The new emphasis on tourism, say travelers, may be good for Cuba’s economy, but outsiders must be careful not to endanger Cubans. Photographer Drury told of looking at a native photographer’s work on the street, only to learn later that police had arrested him and confiscated his photos.
“We had to plead with police to tell them he wasn’t selling us anything,” Drury said.
Such disparities — or “tourist apartheid” — bothered Furman students.
“I was shocked when I found out our Cuban driver was not allowed to enter the hotels,” said Elaine Kelly, 21. “That left such a horrible taste in my mouth that I’ll never stay in one of those places.”
“There’s an economic apartheid on the island,” added native Schleifer. “People do not have access to the same things that tourists do, or that government officials do. There is a dark side that sometimes is not apparent.”
Still, Schleifer disagrees with the embargo because she thinks Castro has effectively wielded it as a tool to keep his people down. Many visitors return home in agreement.
“It’s not fulfilling its goal of breaking down communism,” said Kelly. “It’s just hurting the people by causing hunger and famine and lack of medicine.”

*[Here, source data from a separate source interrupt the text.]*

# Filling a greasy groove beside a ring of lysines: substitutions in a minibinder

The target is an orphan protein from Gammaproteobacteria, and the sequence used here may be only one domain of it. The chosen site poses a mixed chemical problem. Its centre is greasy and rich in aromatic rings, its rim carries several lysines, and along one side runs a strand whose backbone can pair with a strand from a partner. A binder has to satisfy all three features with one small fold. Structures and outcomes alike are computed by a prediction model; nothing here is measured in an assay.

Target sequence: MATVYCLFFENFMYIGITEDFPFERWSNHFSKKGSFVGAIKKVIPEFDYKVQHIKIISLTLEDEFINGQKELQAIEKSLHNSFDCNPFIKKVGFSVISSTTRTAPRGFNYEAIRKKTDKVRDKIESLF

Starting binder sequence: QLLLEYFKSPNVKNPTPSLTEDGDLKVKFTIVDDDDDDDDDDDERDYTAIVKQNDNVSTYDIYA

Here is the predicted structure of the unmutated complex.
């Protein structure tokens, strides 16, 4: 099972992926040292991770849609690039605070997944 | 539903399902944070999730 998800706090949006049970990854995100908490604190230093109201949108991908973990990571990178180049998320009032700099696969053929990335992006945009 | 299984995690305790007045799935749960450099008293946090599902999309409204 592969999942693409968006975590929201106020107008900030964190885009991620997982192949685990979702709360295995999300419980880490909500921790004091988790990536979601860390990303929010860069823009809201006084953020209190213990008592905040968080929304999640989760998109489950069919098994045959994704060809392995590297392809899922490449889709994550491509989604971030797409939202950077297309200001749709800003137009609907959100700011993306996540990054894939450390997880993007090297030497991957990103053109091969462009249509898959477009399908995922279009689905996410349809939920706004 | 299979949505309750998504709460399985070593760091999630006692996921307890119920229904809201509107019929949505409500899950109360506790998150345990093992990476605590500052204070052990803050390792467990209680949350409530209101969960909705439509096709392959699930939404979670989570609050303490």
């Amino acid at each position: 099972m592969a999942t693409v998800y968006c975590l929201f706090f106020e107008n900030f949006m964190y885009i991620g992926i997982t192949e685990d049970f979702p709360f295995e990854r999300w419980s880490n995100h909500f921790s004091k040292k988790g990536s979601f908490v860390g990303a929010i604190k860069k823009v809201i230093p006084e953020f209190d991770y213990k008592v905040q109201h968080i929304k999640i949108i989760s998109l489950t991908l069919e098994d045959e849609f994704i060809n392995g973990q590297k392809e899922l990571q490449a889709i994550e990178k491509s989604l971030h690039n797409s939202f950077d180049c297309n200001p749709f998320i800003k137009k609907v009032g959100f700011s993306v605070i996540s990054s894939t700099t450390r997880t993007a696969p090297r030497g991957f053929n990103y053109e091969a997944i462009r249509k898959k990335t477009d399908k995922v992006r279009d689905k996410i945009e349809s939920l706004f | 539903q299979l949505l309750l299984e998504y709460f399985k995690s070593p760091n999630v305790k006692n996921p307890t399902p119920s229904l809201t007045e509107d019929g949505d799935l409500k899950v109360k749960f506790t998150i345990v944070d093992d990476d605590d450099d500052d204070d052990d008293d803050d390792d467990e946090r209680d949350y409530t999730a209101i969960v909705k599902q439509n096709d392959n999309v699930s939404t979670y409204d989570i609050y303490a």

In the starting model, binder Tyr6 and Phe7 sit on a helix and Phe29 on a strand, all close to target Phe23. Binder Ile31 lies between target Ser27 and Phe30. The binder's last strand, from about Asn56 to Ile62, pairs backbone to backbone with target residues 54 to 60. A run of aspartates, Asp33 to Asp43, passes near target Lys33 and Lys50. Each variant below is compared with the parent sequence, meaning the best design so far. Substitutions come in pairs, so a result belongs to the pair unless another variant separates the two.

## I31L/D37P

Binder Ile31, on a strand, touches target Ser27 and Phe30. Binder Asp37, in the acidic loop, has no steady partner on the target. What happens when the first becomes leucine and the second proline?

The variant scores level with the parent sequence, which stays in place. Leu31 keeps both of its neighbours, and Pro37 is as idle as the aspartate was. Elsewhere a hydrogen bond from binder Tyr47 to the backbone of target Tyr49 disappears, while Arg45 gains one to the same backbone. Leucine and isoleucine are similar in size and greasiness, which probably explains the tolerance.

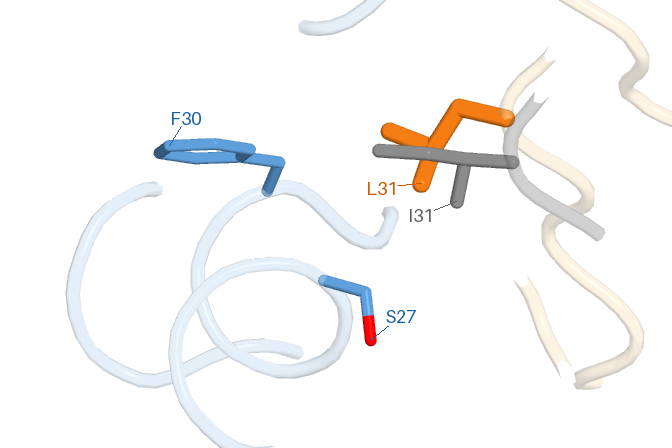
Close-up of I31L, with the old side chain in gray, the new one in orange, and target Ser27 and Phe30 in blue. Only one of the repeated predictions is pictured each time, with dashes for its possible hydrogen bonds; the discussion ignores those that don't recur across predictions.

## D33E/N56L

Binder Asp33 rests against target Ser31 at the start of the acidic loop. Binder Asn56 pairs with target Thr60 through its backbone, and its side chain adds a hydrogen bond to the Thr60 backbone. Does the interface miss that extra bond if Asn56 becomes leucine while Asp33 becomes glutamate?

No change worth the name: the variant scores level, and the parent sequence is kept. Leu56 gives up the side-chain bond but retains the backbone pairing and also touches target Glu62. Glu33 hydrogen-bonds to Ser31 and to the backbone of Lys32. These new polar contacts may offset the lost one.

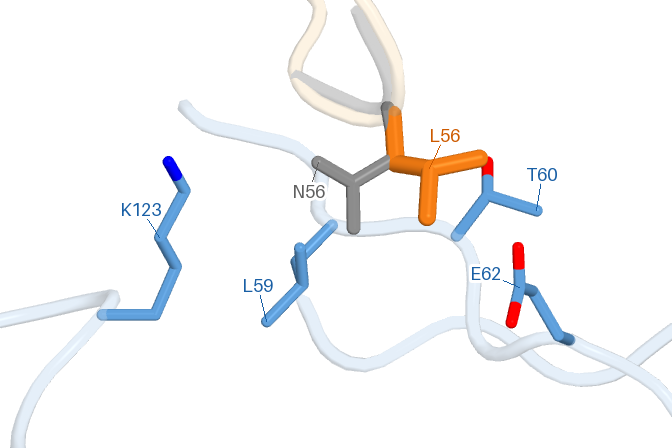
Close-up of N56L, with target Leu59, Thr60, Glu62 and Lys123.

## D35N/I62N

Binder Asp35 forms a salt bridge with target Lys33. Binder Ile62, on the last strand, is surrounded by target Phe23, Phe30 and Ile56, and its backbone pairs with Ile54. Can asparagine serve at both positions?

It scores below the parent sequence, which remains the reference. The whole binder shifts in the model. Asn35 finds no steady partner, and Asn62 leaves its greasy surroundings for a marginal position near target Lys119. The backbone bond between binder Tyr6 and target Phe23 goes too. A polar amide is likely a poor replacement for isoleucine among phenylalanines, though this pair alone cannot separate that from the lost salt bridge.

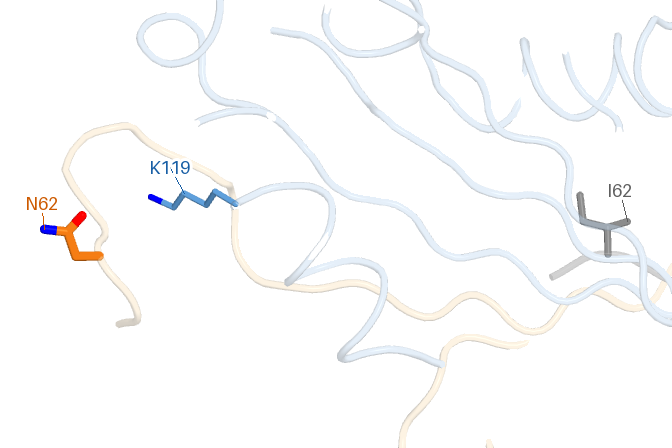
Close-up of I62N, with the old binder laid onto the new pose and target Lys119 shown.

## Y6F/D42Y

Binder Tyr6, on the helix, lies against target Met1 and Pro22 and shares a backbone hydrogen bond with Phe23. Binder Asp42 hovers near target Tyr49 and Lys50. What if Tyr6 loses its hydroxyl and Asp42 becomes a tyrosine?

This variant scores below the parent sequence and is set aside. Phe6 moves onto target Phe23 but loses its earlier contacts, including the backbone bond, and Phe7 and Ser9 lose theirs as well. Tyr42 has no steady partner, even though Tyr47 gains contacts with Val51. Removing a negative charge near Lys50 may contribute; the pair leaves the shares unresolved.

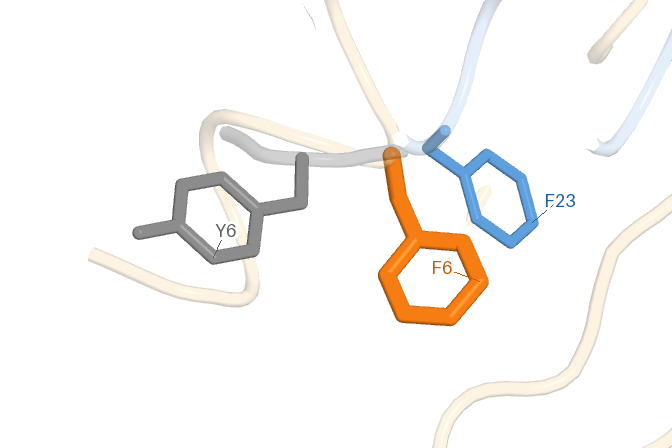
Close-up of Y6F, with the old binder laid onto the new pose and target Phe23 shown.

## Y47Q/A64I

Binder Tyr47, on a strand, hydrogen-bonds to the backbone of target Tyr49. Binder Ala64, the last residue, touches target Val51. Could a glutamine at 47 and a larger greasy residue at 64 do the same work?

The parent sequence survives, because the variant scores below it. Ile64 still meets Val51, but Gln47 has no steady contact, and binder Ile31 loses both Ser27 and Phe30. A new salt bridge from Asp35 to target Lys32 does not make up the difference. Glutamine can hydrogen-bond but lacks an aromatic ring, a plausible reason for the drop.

If, on the other hand, the embargo ends, sophomore Stewart fears Cuba may lose the uniqueness of its culture.
“I’m pretty sure the U.S. would go crazy like it does in every other country and there would be a McDonald’s and a Hyatt on every corner,” he said. “I wouldn’t want the U.S. to take advantage of Cuba and I wouldn’t want Cuba to fall into that commercialism.
“That’s the flip side of the embargo.”
The Associated Press contributed to this report.